I wonder if they’re just waiting for me to rot inside this cage alone.
But more than anything, I wonder if Theo is looking for me.His face is still the one I can’t shake. The one thought that pushes its way through the fog when I start to forget what the hell I’m fighting for.
I’m not sure which version of me he’d find if he walked through that door now—the girl with secrets and sass, or the one who’s started whispering to herself just to feel a vibration in the air.
I hate what this place is doing to me.
So I start talking again. Aloud. To the ceiling. To the walls. I narrate my mornings like I’m on a cooking show. I critique the tray’s presentation like a judge in a baking competition. I mock the floral arrangements for being more passive aggressive than the men in this house.
I dare the cameras—if there are any—to show my father how little he’s actually accomplished.
They think they’re wearing me down, but I’ve lived too long under the thumb of Lachlan Kavanagh to be surprised by this kind of warfare.
Silence is just another kind of weapon. And I’ve been through enough to know how to survive it. So I wait. I whisper my plans when the lights are off. I map out the layout of the room in my head.
At one point, I hid a sharpened spoon handle under the mattress, not because I thought it would save me, but because it reminded me that I might be able to fight if I needed to. But that was found the second I returned my tray incomplete.

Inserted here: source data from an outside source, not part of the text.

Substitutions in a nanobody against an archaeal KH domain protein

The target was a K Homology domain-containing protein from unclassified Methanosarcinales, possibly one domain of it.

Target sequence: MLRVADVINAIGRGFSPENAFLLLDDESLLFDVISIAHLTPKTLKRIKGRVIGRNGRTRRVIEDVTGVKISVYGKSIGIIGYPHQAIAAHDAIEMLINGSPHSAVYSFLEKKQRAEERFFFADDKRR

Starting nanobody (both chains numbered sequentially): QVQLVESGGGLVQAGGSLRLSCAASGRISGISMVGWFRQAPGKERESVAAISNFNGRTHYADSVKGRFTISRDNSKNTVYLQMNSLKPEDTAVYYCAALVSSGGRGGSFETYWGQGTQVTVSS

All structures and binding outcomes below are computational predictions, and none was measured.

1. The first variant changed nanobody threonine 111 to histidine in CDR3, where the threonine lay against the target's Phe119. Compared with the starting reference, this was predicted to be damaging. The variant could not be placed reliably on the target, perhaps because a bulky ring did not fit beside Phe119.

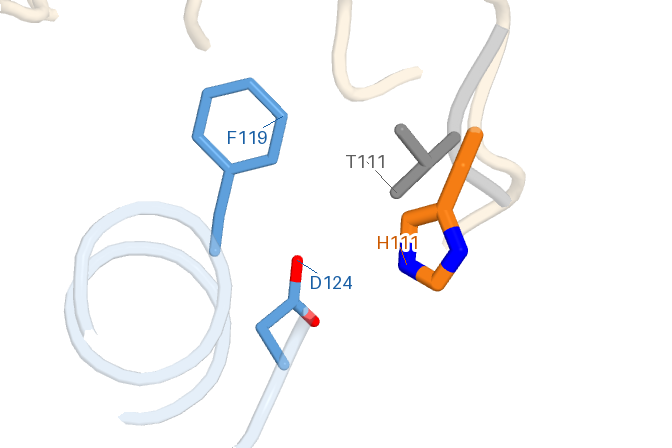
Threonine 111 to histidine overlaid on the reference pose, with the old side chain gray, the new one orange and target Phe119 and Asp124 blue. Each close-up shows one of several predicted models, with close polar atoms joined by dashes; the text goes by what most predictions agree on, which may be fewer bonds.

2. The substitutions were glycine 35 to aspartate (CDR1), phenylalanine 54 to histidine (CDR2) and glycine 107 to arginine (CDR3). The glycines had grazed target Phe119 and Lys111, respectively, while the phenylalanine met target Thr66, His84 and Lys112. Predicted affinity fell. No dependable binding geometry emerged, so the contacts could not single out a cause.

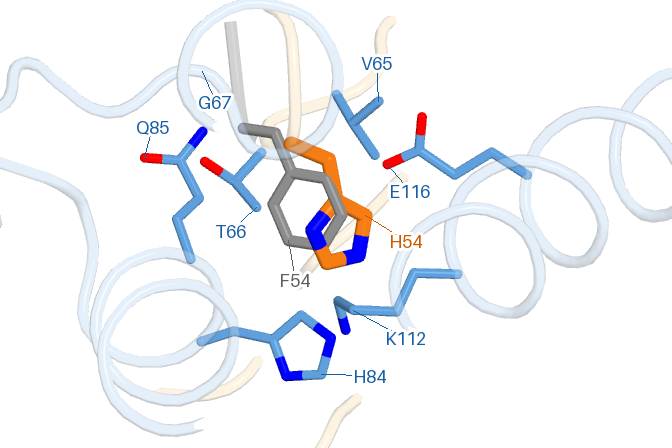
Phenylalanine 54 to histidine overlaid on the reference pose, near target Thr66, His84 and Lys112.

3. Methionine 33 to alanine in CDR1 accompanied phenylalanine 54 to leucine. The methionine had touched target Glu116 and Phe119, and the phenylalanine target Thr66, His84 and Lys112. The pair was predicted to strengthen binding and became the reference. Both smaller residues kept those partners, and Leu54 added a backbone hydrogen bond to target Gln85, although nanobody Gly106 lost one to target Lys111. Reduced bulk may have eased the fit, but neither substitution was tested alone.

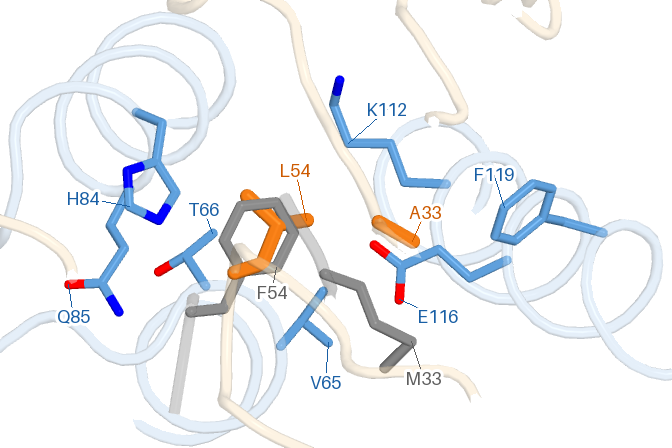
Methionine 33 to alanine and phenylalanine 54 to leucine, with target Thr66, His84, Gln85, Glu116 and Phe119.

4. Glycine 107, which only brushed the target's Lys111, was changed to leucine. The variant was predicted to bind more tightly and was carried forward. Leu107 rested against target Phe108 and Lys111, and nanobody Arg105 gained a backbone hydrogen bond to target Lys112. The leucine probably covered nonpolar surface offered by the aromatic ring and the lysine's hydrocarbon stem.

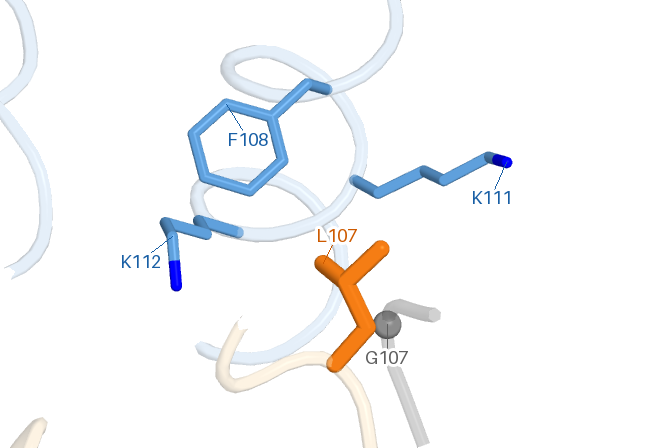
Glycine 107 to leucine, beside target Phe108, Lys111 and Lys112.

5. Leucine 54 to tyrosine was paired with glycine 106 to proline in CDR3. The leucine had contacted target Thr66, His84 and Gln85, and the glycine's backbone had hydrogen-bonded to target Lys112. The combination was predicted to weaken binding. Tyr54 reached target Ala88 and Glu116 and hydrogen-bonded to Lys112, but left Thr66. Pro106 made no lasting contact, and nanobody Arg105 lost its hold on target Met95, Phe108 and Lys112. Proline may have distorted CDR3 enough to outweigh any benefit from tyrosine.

When I close my eyes, I don’t let myself dream of rescue. That seems too far-fetched.
I dream of the moment the locks fail. The moment I hear screaming down the hall. The moment blood stains the carpet and someone—anyone—says my name.
They want me broken.
But I'm of Kavanagh blood too.
And they’re going to regret forgetting that.
I know something’s different the moment the footsteps pause outside my door longer than usual.
I sit on the edge of the bed, arms crossed, muscles stiff. The door clicks open without a knock, and for the first time in seventeen days, I’m not alone with my own mind.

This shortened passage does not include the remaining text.